Abstract
Purpose :
Macular Thickness Analysis (MTA) is a widely used tool for diagnosing and monitoring patients with ocular pathologies. The robustness of MTA is directly connected to the quality of the optical coherence tomography (OCT) system used to image the eye, which can be limited in low-cost devices. In this study we statistically compare the performance of MTA between a commercial OCT device and a low-cost OCT prototype.
Methods :
A low-cost OCT prototype system (ZEISS, Dublin, CA) and a CIRRUSTM HD-OCT 5000 (ZEISS, Dublin, CA) were used to image 70 eyes with a range of ocular pathologies, including age-related macular degeneration (AMD). On each case the resulting OCT volumes were segmented to delineate the inner limiting membrane (ILM) and the retinal pigment epithelium (RPE). The prototype segmentation was used to generate macular thickness maps with 512x512 pixels over an area of 5.78mmx5.78mm. The two maps were registered to each other and the ETDRS grid was centered using the foveal location, manually selected on the CIRRUS scan (Figure 1). The ETDRS grid consists of three concentric circles with radii of 0.5, 1.5 and 2.89mm. A linear regression and Bland-Altman analysis were used to compare the two groups. The coefficient of determination (R2), slope and intercept of the regression analysis, mean difference and 95% limits are reported for each of the 9 sectors of the ETDRS grid.
Results :
A total of 70 eyes from 43 patients were imaged during this study. Table 1 shows the statistical comparison between OCT systems for each sector of the ETDRS grid.

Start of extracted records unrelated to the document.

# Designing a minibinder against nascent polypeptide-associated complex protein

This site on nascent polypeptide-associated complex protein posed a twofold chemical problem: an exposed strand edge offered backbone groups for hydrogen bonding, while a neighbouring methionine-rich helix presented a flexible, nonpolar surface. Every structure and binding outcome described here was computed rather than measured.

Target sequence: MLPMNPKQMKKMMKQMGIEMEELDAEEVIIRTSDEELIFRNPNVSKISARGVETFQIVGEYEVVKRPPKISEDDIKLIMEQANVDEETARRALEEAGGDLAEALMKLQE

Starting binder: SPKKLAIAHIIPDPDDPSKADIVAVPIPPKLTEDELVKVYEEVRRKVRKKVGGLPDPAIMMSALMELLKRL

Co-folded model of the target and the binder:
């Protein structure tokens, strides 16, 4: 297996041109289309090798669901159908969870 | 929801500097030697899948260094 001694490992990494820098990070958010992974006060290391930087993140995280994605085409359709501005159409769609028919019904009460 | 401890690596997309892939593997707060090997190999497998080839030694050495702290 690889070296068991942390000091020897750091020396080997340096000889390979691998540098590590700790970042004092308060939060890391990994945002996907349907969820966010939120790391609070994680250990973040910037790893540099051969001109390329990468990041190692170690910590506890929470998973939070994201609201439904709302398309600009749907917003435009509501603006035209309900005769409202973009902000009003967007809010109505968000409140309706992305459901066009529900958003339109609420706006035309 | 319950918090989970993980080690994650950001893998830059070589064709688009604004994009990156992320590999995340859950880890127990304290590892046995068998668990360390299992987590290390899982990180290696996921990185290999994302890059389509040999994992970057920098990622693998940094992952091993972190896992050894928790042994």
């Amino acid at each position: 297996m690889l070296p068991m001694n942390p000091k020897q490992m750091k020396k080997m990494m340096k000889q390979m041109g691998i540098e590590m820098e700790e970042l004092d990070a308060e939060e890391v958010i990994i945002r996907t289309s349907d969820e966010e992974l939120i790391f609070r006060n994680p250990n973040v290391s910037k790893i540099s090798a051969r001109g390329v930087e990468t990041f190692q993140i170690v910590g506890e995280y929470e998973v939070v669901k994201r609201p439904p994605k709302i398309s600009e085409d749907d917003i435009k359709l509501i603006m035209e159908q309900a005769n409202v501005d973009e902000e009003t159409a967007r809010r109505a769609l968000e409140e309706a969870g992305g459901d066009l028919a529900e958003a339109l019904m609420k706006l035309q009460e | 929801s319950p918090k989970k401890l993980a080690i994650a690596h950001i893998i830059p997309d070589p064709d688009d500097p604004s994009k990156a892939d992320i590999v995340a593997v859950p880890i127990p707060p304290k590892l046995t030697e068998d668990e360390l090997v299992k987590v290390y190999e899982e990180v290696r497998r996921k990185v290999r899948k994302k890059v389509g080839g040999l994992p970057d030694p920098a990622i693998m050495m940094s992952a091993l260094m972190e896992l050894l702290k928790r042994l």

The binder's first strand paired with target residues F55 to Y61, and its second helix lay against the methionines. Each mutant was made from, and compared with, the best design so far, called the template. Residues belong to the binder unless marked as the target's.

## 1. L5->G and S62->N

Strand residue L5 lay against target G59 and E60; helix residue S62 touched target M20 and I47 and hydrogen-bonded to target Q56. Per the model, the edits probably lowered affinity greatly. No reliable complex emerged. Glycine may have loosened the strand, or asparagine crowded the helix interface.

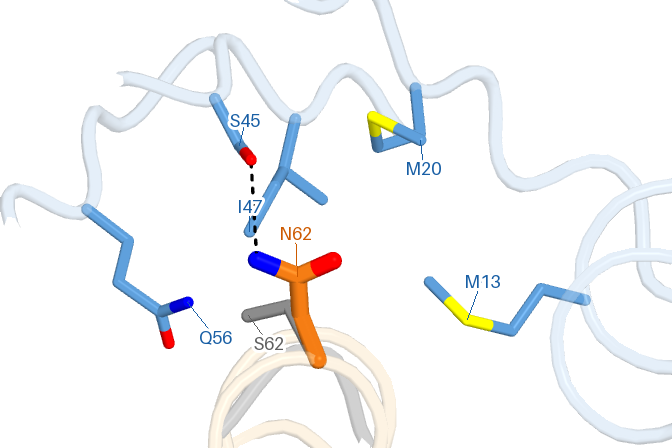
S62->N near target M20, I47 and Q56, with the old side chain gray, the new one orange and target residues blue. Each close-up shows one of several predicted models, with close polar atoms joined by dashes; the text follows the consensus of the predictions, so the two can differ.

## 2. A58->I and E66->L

The low-cost OCT prototype measured macular thickness slightly higher than the CIRRUS, with mean differences ranging between 4 and 7 microns depending on the retinal sector. R2 values varied between 0.90 and 0.98.
Conclusions :
This study demonstrates the ability of our low-cost OCT prototype to accurately measure macular thickness with similar performance to that of a commercial OCT system. The small differences in thickness measurements are likely not clinically significant and could be compensated. This technology could be useful for monitoring patients with chronic diseases in a cost-efficient way.
This is a 2021 ARVO Annual Meeting abstract.